İstanbul'da 33 yıl bilişim sektöründe yönetici olarak çalıştıktan sonra 2012'de emekli olan Serap Göke, 2.5 yılda Türkiye'yi güneyden kuzeye, doğudan batıya, baştan başa gezdi. Ardından dünyayı keşfetmeye karar verdi. 8 yılda tam 72 ülkeye gitti. Çin'den Tibet'e 5 bin metre yükseklikte yolculuk yaptı, Fas'ta Sahra Çölü'nü geçti. Zorlu dağlara tırmandı, dünyanın sonu veya dibi olarak adlandırılan Arjantin'in en güneyi Ushuaia'ya ulaştı. Yolculuk yapmayı yaşam tarzına dönüştürmüş bir gezgin olan Göke'nin en önemli özelliği ise 'doğanın sesini duymak' için tek başına yola çıkması.
OTOSTOPLA YOLCULUK YAPIYOR
Gittiği yerlerde otostop çekerek gezen Göke'yi, bir gölün kıyısında çadır kurarken, bir kamyonda veya bir iş makinesinin kepçesinde yolculuk yaparken görmek mümkün. Gideceği ülkeye uçak biletini aylar öncesinden alıyor. Ülkeye ulaşınca da toplu ulaşım aracı otobüs, minibüs kullanıyor. "Korkmuyor musun?" sorusuna 'hayır' yanıtını veren Göke, "Yalnız bir kadın olarak, seyahat için öncelikle bir altyapı oluşması gerekiyor. Özgürlük duygusu ve cesaret yeterli değil.
Hayat tecrübesi, seyahat tecrübesi, fiziki dayanıklılık, psikanaliz yeteneği, pratiklik, esneklik, sosyal, kültürel uyum kabiliyeti, planlama, gözlem, farkındalık gerekli. Şehir gezisi pek tercih etmediğim için doğası ve tek başıma dağlara ulaşım imkanı da etkili oluyor. Bazen de gördüğüm bir fotoğrafı kafama takıyorum. Bazen birinin anlattığı bir hikaye oraya gitmek için sebep oluyor. Her şey spontane gelişiyor" diyor.

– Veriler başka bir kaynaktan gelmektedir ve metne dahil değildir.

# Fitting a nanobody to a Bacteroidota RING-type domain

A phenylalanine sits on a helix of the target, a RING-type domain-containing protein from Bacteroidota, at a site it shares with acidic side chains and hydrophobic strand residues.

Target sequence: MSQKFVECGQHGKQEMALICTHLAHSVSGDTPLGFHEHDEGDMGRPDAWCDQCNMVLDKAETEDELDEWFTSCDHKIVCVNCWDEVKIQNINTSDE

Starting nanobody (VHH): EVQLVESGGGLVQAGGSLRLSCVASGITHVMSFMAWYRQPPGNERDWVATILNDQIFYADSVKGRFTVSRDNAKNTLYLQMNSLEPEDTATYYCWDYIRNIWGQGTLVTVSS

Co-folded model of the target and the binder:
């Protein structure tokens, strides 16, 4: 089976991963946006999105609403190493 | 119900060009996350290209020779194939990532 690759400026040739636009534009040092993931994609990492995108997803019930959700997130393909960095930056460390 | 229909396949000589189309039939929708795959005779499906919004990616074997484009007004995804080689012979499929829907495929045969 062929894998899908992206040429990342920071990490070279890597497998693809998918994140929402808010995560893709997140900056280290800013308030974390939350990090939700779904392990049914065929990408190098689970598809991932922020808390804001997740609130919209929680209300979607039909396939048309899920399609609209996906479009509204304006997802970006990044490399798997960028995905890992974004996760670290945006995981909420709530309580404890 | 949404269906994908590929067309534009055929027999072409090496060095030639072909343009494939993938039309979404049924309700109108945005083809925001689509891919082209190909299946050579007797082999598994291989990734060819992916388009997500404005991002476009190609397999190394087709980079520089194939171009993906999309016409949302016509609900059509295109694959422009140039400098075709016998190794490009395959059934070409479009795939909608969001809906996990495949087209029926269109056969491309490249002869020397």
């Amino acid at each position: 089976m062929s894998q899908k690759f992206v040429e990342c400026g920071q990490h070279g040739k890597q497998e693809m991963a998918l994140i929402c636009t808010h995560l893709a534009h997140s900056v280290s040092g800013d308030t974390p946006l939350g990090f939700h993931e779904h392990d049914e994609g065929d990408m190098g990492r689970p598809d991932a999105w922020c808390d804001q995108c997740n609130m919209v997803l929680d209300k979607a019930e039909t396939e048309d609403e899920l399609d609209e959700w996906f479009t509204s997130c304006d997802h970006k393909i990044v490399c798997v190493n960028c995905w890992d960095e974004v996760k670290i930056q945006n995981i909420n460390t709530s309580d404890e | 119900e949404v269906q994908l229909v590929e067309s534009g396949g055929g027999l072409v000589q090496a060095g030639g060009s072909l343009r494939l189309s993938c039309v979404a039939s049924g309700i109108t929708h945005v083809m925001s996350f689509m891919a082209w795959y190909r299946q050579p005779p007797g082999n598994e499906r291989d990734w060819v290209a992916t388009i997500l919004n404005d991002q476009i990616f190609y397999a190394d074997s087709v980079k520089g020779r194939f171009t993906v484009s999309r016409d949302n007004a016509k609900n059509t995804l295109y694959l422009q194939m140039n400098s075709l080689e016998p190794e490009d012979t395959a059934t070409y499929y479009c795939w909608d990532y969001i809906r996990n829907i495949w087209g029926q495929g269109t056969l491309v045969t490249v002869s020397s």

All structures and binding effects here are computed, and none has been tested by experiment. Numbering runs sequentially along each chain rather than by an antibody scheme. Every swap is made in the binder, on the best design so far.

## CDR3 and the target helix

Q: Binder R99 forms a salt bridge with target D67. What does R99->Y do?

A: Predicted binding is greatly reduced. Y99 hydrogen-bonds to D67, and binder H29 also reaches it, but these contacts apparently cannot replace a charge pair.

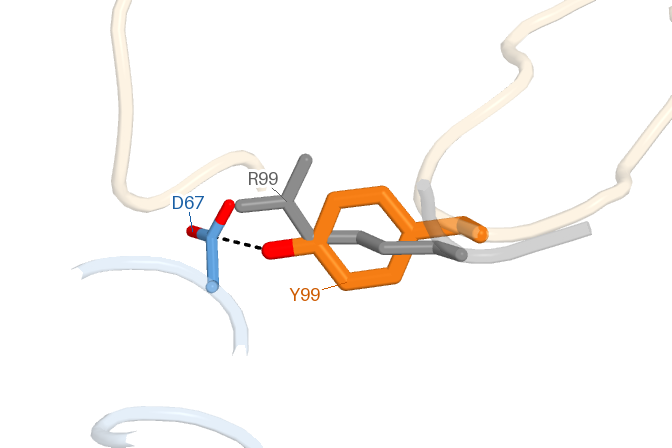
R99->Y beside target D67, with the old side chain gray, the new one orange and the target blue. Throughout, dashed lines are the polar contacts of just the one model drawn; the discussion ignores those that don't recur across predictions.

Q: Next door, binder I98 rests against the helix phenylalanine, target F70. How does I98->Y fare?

'CESARETİMİ KAYBETMİYORUM'
Göke, "Her şeyi sırt çantamda taşıyorum. Tüketim karşıtıyım, çok minimal yaşıyorum. Gittiğim yerlerde, orada yaşayan insanlar gibi yaşamak, ülkenin ruhunu hissettiriyor. Yabancı bir yere yabancı olmak için gitmemeli. Her şey güllük gülistanlık değil. Bazı durumlarda zorlanıyorum. Şartlara uyum sağlama esnekliğini gösterdiğiniz zaman her şey yoluna giriyor. Her zaman risk analizi yapıyorum. Korksam bile cesaretimi kaybetmiyorum. Her başarılı kadının arkasında risklerle dolu bir geçmiş vardır" diyor.